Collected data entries
+ + + +
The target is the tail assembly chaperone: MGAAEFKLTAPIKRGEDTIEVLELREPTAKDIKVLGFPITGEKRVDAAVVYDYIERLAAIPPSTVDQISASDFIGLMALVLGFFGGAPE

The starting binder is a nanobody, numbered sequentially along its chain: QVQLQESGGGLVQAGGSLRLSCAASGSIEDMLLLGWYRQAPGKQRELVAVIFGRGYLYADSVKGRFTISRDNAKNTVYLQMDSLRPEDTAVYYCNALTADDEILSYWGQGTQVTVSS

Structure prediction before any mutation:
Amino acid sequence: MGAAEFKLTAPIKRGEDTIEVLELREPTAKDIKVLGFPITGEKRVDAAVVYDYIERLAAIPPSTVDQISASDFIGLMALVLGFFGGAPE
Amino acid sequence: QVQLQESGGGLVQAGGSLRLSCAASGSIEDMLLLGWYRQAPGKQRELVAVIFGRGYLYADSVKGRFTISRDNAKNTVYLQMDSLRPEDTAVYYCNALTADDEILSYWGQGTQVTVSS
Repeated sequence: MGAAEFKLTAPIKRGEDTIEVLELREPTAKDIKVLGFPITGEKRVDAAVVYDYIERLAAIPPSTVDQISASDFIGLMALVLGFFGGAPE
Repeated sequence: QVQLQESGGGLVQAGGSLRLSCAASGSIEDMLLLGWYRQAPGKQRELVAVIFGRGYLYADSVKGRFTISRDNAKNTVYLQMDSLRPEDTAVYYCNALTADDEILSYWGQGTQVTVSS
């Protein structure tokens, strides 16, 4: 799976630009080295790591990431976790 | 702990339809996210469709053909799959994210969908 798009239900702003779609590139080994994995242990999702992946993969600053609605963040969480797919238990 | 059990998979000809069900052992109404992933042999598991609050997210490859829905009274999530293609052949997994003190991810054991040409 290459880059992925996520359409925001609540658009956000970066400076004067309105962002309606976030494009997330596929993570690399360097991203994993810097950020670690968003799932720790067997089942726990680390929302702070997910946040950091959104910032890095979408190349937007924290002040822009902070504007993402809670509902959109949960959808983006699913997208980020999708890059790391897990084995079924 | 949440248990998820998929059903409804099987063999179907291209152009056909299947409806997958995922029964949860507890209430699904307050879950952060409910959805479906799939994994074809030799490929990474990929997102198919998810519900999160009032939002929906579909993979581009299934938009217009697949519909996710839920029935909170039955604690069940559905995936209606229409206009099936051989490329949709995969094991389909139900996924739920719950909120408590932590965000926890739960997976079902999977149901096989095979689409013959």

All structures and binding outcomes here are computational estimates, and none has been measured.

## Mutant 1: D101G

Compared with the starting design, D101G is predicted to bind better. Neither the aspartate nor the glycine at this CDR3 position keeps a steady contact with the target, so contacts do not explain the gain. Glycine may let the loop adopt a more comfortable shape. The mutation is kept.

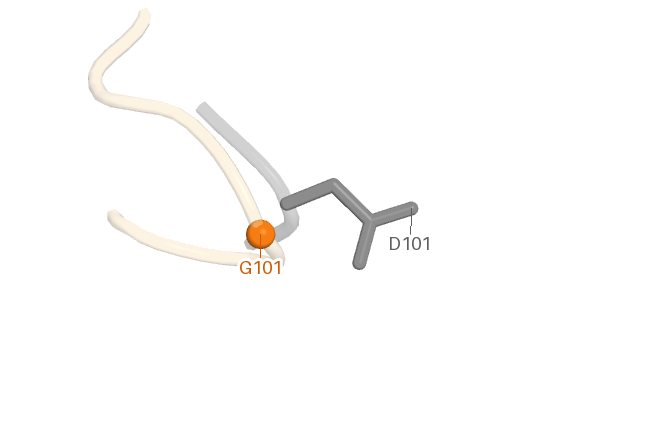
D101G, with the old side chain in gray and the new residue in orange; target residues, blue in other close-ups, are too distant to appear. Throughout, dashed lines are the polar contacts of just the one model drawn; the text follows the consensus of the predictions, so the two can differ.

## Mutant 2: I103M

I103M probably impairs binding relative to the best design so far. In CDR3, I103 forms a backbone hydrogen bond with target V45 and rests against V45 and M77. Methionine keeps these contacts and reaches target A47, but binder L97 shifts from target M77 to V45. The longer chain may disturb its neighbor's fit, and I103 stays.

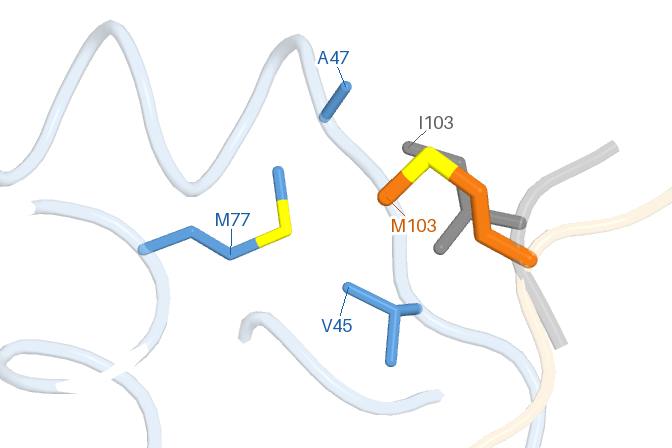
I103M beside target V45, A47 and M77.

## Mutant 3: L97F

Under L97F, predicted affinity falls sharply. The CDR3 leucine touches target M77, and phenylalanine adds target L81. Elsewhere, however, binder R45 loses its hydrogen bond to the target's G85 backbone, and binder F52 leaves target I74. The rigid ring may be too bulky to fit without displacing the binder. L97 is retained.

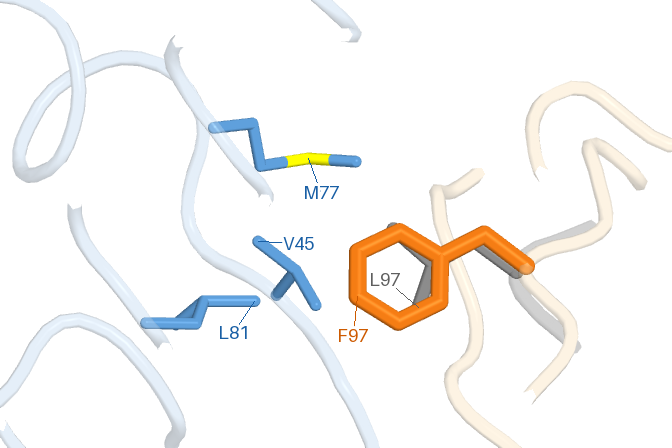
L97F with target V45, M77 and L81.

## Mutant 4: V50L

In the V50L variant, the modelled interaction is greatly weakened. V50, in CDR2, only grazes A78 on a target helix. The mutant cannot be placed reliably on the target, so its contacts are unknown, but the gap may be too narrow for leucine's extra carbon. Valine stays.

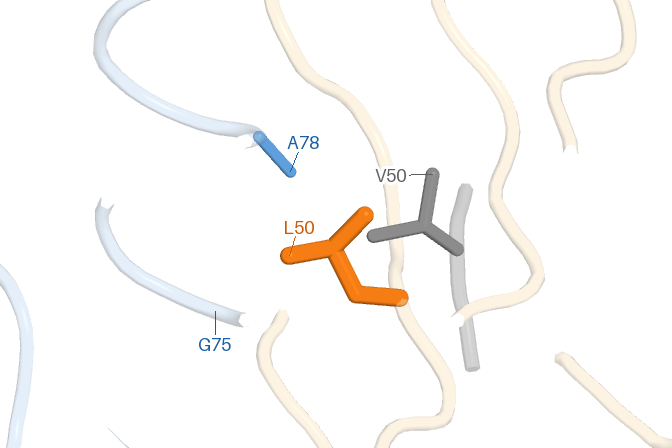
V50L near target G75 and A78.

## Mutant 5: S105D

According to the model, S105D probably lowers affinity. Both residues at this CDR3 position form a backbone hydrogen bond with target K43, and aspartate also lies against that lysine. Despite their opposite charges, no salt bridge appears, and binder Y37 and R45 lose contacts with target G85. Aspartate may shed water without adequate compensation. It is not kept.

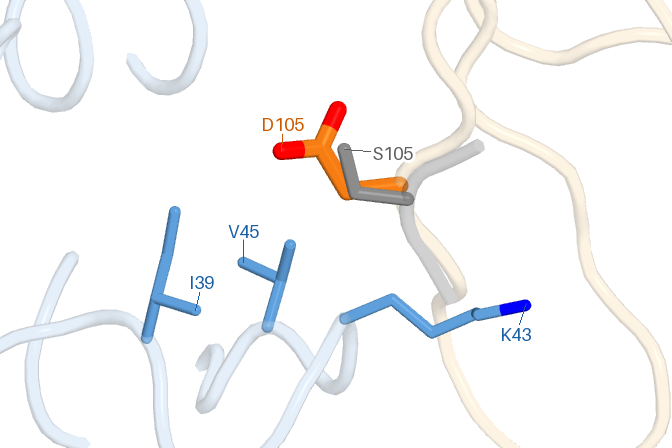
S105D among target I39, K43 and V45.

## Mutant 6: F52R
+ + + +
■ Task requirements
If a line of the records above holds the word "aspartate", show it.

■ Response area
Compared with the starting design, D101G is predicted to bind better. Neither the aspartate nor the glycine at this CDR3 position keeps a steady contact with the target, so contacts do not explain the gain. Glycine may let the loop adopt a more comfortable shape. The mutation is kept.
According to the model, S105D probably lowers affinity. Both residues at this CDR3 position form a backbone hydrogen bond with target K43, and aspartate also lies against that lysine. Despite their opposite charges, no salt bridge appears, and binder Y37 and R45 lose contacts with target G85. Aspartate may shed water without adequate compensation. It is not kept.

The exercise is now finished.